Task item -
Write out exactly the lines running from the one with "Versus the parent, Y59V" to the end of the data, including both of those lines and excluding pictures.

Records provided -
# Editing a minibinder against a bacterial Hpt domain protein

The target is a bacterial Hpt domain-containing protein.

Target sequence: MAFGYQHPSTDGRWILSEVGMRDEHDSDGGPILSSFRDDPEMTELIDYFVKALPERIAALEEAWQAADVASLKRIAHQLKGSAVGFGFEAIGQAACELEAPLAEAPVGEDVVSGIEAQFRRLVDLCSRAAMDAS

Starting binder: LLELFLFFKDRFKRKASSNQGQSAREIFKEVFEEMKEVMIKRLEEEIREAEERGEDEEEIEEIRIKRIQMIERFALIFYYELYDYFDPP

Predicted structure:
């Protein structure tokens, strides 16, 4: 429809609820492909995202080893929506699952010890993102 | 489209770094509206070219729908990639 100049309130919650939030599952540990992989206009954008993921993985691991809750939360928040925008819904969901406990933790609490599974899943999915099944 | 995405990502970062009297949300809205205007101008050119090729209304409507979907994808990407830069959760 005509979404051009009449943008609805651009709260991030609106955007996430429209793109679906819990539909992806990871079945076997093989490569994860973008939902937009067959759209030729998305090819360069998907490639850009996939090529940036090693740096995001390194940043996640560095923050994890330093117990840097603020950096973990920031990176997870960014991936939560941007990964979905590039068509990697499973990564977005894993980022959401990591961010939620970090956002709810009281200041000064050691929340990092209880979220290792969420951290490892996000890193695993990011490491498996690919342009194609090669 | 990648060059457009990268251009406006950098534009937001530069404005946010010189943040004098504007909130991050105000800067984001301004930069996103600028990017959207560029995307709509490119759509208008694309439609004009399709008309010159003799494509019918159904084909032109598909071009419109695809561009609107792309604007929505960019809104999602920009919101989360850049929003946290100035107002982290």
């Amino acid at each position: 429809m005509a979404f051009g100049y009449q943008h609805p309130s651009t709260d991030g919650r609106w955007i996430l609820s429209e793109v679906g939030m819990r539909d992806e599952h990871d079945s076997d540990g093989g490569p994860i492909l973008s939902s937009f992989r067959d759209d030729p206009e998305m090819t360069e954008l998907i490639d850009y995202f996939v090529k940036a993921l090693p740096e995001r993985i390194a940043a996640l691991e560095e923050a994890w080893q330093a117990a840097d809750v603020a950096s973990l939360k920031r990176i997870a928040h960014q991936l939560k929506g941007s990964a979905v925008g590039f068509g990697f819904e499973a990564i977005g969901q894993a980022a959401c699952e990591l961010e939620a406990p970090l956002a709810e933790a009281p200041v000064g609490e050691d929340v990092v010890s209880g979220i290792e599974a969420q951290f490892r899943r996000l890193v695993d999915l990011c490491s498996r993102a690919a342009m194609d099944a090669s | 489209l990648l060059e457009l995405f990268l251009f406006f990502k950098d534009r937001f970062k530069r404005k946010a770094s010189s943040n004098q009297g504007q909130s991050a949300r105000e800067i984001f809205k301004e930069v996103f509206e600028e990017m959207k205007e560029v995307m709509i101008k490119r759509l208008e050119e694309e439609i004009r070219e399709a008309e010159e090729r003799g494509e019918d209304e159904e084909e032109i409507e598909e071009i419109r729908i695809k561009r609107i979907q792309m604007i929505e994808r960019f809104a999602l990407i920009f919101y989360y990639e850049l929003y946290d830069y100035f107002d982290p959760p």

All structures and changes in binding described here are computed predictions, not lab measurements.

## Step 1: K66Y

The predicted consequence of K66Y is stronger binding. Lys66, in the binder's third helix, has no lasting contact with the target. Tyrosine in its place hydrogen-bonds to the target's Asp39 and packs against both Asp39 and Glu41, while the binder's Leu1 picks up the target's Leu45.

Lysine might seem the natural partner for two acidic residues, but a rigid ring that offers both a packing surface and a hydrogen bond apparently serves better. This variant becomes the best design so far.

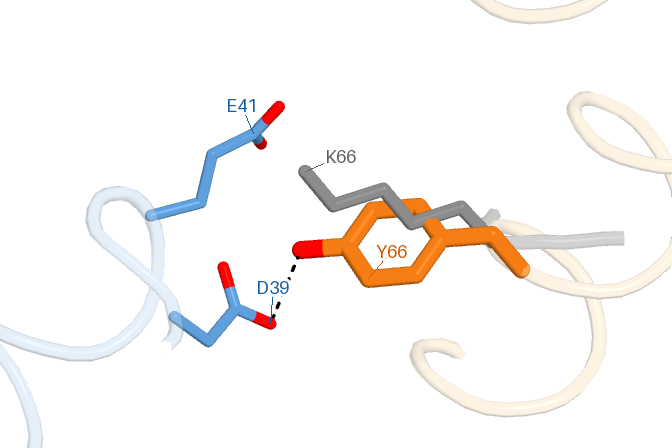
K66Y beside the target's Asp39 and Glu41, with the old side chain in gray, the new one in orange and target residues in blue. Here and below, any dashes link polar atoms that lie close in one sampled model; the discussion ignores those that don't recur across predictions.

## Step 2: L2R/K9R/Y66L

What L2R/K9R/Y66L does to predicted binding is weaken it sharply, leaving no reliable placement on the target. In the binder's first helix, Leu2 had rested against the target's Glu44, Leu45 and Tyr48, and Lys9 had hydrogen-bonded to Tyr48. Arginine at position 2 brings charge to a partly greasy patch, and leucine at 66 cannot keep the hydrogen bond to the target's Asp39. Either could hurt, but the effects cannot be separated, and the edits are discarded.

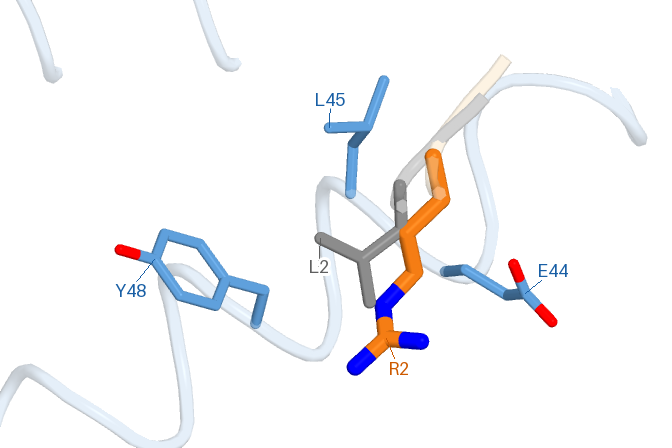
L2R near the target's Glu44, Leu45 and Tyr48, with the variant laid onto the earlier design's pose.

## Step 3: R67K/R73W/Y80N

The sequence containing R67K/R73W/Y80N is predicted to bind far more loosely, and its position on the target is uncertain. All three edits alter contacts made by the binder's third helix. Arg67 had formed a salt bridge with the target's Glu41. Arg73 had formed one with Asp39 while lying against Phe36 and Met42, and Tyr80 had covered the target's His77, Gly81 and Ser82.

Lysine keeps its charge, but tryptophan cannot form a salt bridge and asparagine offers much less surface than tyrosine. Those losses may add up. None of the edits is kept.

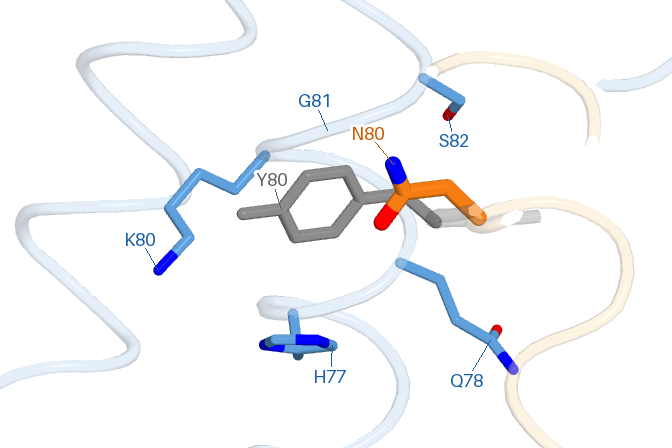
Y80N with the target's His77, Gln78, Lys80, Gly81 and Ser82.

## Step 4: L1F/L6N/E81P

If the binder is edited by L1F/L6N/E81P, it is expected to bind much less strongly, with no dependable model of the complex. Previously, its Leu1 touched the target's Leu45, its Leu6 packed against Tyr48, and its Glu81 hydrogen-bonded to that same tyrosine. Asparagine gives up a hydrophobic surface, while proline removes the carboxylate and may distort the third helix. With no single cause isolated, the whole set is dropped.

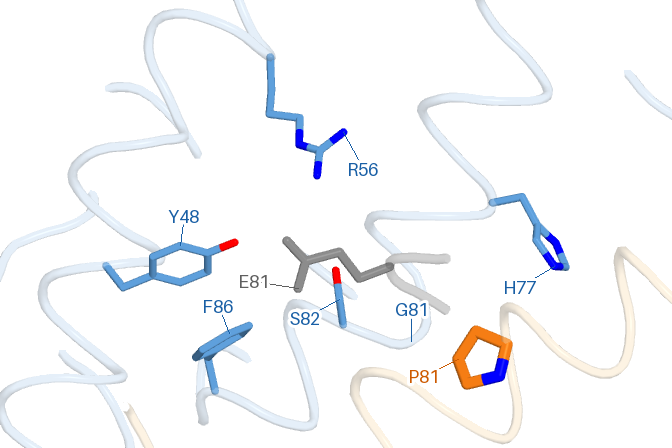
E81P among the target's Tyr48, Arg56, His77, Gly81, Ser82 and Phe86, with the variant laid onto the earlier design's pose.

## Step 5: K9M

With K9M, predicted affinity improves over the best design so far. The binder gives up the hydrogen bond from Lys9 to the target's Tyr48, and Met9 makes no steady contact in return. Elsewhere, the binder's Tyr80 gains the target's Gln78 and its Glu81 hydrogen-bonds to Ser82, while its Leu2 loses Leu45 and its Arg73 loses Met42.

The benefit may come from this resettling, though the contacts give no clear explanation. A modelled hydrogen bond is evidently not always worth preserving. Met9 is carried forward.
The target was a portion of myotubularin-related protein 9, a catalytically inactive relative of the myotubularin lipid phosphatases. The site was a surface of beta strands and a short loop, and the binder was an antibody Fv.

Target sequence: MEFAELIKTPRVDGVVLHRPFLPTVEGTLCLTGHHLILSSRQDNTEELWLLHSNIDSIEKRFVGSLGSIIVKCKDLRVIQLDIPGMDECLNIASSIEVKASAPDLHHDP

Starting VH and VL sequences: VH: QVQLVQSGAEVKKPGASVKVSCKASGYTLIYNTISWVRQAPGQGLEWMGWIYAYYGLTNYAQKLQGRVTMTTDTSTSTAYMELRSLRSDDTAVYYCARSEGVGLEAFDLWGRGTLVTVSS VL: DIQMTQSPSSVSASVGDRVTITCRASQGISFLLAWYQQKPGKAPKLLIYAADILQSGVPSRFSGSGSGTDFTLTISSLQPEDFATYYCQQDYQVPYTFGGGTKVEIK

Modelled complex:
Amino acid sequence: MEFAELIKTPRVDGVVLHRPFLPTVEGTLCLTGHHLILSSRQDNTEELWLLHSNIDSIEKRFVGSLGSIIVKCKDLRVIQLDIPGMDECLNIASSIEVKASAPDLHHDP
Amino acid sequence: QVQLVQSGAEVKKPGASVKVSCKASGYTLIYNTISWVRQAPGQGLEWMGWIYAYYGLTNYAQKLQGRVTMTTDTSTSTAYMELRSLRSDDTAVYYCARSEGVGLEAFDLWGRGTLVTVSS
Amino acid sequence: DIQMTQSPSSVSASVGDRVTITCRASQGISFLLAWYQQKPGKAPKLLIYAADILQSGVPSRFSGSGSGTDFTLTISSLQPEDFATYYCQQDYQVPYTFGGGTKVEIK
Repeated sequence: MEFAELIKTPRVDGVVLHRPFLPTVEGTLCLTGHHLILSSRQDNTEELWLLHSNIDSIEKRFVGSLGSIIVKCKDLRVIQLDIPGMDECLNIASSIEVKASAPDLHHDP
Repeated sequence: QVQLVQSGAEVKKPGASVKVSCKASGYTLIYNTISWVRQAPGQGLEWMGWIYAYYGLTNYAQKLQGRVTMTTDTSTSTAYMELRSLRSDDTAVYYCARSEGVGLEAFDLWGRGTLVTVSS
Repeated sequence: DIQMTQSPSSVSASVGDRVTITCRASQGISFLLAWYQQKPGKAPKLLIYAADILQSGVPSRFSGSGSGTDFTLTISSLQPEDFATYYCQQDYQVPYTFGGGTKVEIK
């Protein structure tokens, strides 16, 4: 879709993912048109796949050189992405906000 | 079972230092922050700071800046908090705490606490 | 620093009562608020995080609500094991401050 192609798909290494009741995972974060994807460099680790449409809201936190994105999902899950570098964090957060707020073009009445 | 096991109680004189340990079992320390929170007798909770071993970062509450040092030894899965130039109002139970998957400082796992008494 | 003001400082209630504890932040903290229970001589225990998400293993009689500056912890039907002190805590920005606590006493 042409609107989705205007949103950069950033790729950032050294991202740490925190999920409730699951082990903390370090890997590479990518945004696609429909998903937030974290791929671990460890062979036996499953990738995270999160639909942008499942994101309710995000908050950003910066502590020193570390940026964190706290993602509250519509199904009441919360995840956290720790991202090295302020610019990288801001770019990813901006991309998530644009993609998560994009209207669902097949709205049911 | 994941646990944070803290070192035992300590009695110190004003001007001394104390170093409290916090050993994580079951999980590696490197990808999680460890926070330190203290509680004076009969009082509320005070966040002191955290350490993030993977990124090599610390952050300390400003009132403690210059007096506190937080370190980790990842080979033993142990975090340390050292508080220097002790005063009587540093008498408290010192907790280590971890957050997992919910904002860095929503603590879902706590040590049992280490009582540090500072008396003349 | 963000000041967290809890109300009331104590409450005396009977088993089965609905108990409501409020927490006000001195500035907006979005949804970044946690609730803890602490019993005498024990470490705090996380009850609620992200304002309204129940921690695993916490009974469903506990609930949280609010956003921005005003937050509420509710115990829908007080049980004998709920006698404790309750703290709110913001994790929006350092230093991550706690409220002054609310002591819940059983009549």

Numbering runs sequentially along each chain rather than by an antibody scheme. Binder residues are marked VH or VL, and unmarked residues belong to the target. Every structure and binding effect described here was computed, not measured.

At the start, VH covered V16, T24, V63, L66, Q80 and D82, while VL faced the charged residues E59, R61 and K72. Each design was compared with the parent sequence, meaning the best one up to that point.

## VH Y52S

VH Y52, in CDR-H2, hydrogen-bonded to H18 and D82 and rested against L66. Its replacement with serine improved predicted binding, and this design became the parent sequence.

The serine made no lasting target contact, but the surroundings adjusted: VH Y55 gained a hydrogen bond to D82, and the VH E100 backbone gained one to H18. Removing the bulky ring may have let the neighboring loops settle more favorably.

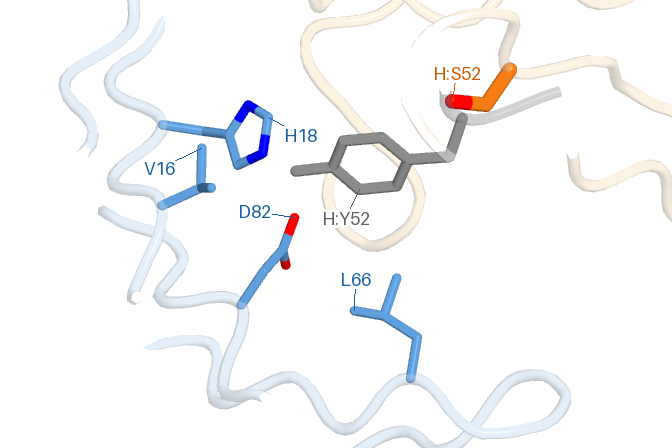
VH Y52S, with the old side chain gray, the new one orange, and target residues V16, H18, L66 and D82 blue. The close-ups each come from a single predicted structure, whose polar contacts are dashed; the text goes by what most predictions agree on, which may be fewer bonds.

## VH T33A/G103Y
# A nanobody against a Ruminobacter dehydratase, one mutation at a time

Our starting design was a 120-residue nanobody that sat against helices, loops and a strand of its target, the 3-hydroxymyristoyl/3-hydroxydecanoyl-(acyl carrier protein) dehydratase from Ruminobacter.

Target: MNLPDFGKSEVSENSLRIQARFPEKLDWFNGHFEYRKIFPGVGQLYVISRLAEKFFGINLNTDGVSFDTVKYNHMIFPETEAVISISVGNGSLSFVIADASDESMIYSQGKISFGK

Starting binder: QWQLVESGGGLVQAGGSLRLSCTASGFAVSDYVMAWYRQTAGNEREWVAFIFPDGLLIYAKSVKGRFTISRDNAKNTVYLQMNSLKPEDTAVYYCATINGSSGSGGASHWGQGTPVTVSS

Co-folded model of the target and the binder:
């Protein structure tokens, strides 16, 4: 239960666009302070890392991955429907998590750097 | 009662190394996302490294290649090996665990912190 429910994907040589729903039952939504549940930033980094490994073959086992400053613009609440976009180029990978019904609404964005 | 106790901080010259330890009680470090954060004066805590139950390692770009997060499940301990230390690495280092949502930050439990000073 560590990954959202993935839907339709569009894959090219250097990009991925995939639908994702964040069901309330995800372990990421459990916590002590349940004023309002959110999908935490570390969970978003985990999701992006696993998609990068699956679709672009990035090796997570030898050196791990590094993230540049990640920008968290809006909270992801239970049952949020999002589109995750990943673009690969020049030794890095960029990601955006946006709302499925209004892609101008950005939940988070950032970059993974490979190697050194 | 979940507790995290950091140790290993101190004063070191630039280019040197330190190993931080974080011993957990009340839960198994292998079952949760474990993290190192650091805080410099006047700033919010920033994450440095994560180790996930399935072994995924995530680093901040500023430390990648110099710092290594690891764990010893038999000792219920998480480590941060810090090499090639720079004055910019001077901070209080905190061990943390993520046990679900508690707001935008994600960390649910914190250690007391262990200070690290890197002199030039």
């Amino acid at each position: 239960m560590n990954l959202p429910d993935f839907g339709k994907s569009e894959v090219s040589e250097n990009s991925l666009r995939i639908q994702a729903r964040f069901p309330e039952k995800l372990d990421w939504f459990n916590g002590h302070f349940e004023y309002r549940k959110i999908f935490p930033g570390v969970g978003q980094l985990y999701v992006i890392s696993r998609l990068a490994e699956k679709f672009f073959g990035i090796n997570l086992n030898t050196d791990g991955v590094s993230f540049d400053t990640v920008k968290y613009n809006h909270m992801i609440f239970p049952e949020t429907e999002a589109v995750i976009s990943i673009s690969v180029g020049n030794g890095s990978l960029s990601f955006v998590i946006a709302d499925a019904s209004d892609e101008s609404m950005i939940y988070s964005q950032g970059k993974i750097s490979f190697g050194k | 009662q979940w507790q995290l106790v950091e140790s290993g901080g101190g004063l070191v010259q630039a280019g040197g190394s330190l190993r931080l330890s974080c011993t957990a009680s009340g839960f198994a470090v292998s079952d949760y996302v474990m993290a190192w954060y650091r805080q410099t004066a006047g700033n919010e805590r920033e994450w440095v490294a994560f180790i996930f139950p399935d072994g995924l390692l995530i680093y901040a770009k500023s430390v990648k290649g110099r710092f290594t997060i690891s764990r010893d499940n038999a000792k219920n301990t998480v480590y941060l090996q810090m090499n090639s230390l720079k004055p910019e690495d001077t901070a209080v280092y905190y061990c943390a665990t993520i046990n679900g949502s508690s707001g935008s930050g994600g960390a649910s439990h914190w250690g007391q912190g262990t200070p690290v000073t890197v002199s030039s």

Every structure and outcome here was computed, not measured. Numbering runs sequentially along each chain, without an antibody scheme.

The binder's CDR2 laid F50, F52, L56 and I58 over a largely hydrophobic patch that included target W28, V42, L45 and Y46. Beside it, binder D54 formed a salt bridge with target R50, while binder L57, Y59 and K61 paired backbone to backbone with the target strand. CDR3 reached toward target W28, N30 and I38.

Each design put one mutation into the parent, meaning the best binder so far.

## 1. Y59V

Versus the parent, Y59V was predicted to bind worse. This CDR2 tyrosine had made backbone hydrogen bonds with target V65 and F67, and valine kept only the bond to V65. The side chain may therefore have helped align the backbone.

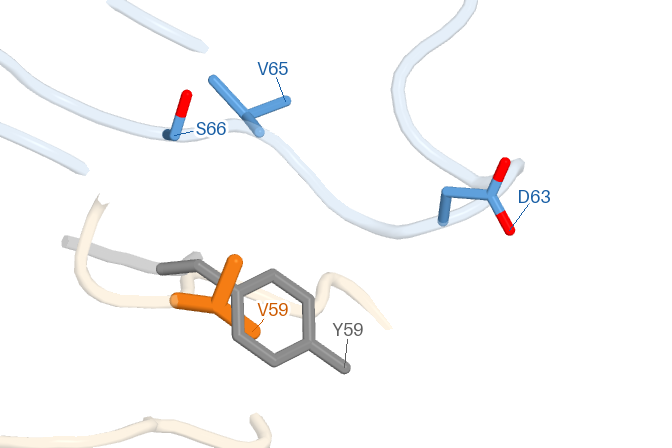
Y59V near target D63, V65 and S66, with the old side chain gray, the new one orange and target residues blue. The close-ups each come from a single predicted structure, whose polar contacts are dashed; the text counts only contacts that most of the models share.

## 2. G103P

Solution to this problem -
Versus the parent, Y59V was predicted to bind worse. This CDR2 tyrosine had made backbone hydrogen bonds with target V65 and F67, and valine kept only the bond to V65. The side chain may therefore have helped align the backbone.

Y59V near target D63, V65 and S66, with the old side chain gray, the new one orange and target residues blue. The close-ups each come from a single predicted structure, whose polar contacts are dashed; the text counts only contacts that most of the models share.

## 2. G103P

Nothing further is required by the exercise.